Аня всхлипнула, собрала части шкатулки, тетрадь, потом спросила:
– Пакетик не найдется?
Я сбегала к шкафчику, вытащила из ящика бумажную сумку и протянула девушке. Та положила туда вещи и убежала, забыв попрощаться.
– Судя по роскошному подарку, который Елена Волкова, в младенчестве Танечка, собралась сделать дочке, она свято выполняет указания матери. Аня повзрослела, хоромы Сталины перепишут на нее, – заметил Сеня, – интернат в Юрасове не функционирует. Но сколько на территории России таких заведений? Где сейчас свил гнездо Михаил Петрович со своей гоп-компанией? Возможно, далеко от Подмосковья. И я предполагаю, что Елена, которая вручила мусорщику куст ежевики, – мать Анны.
– Глупо называться настоящим именем, если ты организатор убийства, – возразил Кузя.
– Она же не представилась: Елена Петровна Волкова, прописана по такому-то адресу… – возразил Собачкин, – просто Лена. Сколько их таких вокруг? Просто Елен?
– И что? Мы сейчас займемся другой работой? – возмутилась я. – Оставим все как есть?
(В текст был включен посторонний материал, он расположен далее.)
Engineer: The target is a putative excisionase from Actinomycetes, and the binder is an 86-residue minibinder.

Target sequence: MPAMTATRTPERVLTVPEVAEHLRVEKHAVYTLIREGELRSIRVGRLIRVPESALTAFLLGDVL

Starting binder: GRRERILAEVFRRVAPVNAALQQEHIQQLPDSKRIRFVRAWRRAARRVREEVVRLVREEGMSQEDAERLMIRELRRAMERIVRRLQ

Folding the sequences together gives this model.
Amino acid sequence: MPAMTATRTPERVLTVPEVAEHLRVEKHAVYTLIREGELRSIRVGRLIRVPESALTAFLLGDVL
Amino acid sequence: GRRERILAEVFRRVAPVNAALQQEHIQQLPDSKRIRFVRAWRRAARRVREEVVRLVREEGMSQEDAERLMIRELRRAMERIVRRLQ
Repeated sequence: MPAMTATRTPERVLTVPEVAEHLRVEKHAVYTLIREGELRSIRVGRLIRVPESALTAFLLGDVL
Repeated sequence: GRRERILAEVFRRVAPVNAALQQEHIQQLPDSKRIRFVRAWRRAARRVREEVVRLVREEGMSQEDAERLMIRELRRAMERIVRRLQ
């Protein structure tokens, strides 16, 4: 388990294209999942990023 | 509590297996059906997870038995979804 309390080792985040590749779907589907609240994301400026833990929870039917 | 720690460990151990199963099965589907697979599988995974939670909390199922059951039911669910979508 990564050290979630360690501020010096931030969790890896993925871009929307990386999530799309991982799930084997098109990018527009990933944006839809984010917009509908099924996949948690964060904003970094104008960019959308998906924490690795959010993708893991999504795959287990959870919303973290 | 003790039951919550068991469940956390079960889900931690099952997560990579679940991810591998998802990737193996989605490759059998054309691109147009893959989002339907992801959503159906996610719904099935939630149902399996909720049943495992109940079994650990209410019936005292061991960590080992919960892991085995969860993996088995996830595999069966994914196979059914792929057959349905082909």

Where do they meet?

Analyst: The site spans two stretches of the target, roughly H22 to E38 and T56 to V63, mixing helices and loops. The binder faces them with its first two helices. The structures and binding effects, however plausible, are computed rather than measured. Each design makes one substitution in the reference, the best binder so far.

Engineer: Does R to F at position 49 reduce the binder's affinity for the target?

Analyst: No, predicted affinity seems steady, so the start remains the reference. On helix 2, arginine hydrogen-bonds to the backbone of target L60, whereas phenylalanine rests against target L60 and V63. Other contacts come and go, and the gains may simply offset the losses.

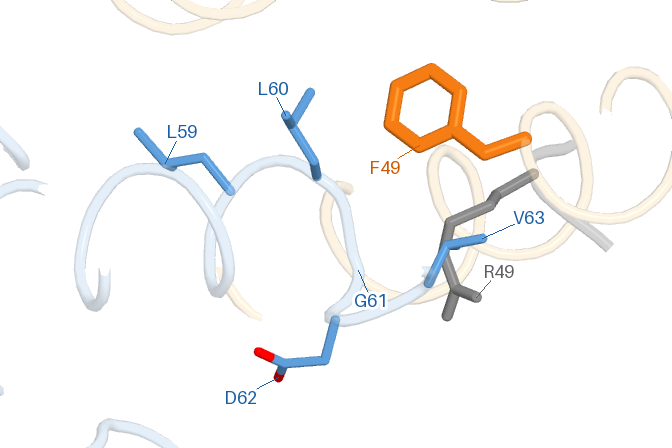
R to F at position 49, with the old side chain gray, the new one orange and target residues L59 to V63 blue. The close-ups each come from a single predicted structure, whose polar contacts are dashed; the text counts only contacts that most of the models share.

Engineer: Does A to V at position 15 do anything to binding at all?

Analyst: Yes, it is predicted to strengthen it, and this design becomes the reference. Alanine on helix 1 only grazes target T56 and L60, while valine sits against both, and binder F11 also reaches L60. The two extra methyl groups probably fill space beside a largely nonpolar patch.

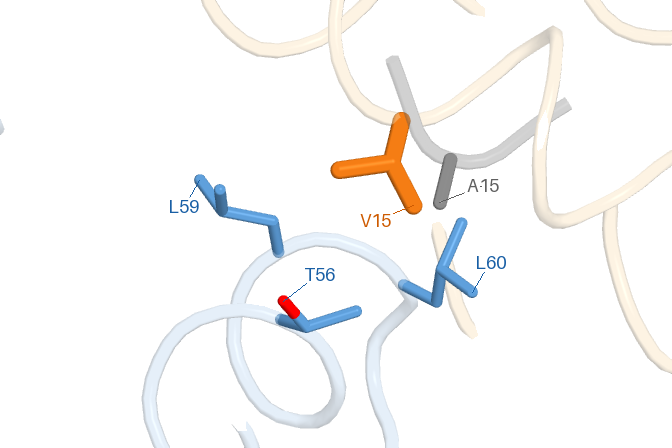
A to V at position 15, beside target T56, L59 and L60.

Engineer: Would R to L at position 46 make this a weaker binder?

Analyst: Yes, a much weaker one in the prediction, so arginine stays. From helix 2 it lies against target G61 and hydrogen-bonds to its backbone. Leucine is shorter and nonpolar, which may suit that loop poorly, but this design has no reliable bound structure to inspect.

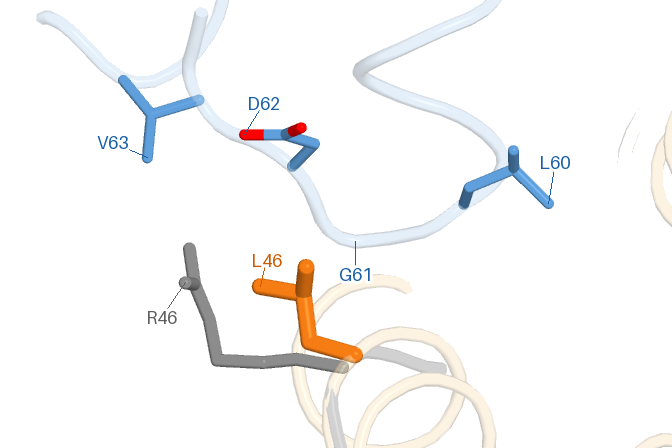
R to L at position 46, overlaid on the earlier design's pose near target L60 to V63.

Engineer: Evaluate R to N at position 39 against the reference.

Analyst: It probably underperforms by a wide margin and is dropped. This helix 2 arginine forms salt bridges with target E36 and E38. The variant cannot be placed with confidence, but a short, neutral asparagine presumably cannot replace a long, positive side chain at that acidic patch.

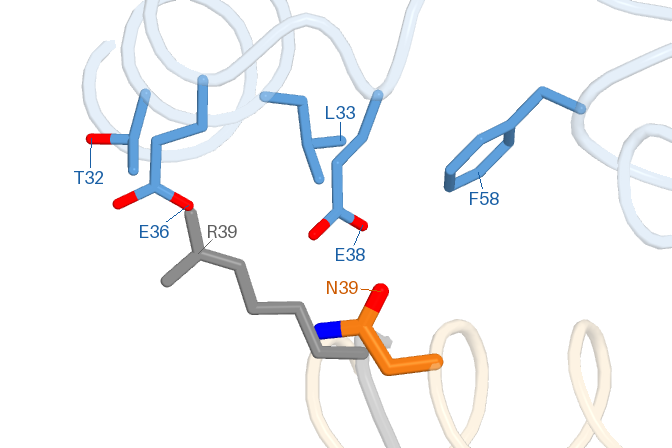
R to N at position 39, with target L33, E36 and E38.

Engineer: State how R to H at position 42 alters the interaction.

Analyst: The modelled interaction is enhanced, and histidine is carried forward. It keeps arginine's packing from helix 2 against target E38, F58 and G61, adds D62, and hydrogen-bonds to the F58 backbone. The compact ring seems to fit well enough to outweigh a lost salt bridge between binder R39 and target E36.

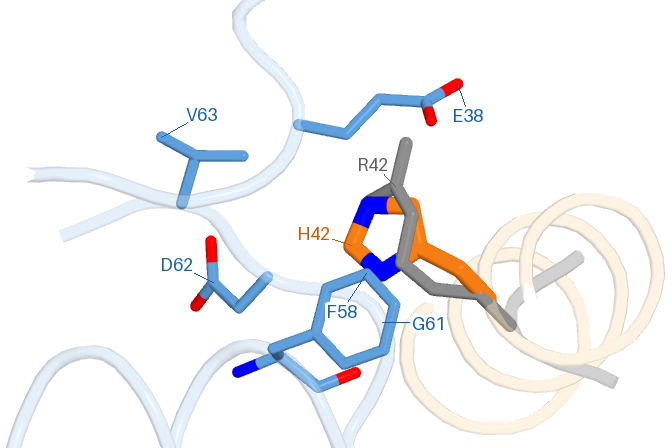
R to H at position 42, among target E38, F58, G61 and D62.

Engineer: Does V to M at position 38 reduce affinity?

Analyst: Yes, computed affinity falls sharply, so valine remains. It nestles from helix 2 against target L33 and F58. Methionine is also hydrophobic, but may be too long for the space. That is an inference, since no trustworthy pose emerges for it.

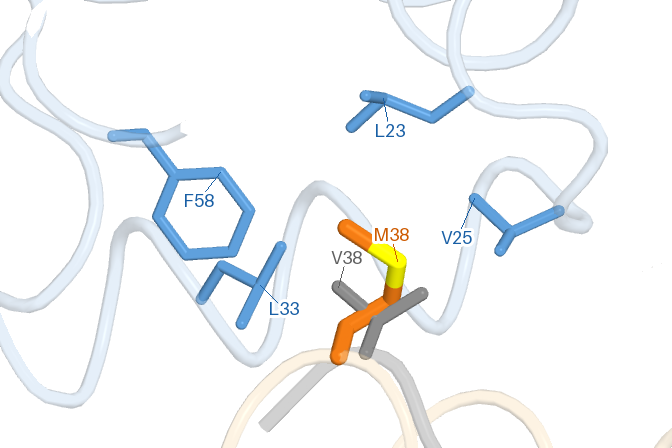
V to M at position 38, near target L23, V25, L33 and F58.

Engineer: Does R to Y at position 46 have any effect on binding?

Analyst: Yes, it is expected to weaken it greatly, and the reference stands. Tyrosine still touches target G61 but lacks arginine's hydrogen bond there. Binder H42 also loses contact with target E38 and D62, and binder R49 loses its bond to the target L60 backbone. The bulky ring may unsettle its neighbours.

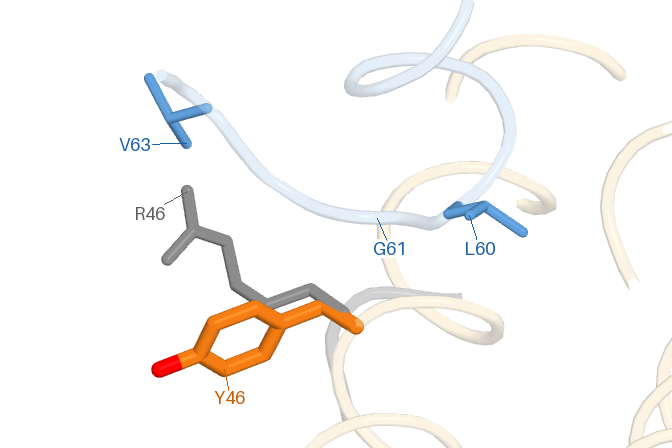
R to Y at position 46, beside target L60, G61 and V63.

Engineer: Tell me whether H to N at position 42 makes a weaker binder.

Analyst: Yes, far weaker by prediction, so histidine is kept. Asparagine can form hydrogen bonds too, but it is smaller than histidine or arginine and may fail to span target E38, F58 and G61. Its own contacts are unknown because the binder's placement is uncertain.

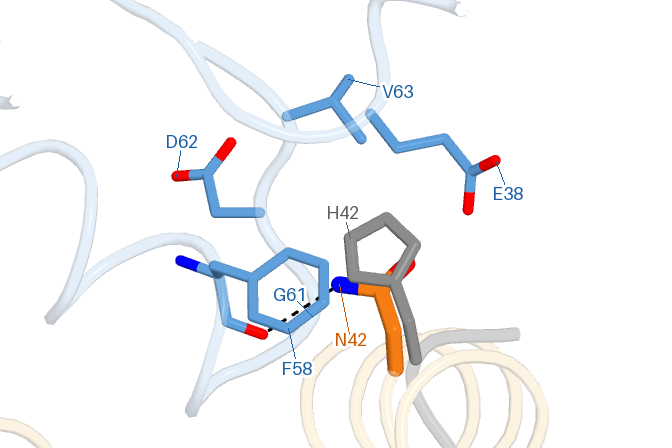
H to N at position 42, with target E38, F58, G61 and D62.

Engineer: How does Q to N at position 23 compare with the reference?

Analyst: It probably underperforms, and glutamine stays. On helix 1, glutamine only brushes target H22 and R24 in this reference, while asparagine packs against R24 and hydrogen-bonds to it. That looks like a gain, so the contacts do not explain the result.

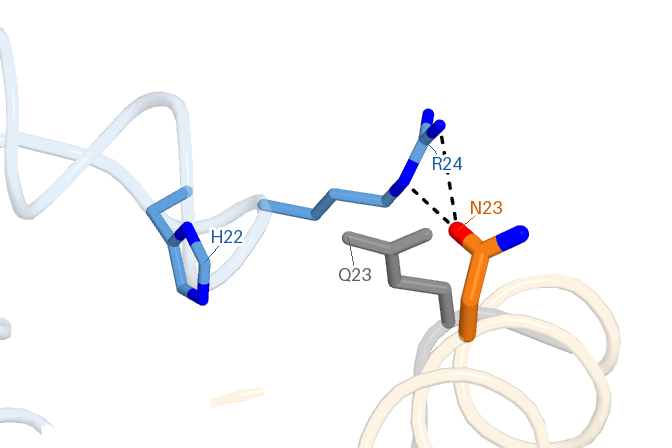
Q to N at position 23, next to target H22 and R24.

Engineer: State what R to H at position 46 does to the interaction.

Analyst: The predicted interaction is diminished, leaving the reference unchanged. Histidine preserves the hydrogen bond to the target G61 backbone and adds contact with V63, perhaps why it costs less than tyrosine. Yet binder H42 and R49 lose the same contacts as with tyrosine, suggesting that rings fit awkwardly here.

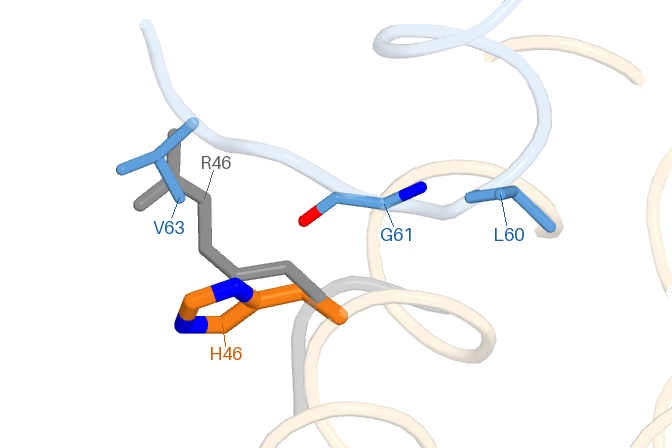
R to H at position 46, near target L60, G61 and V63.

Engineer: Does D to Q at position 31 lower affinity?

– Михаил Петрович не вызывает у меня сочувствия, – сказал Сеня, – но он прав. Никто дела возбуждать не станет. У нас на Аристова ничего нет. Тетрадь? Это не улика. Записи нотариусом не заверены…
Дегтярев встал.
– Ты, конечно, все верно говоришь. Но я могу кое-кому позвонить! Попросить кое-кого выслушать меня. И этот кое-кто определенно придумает, как Михаилу Петровичу и Ко хвосты прищемить! Пошли в большой дом, я устал.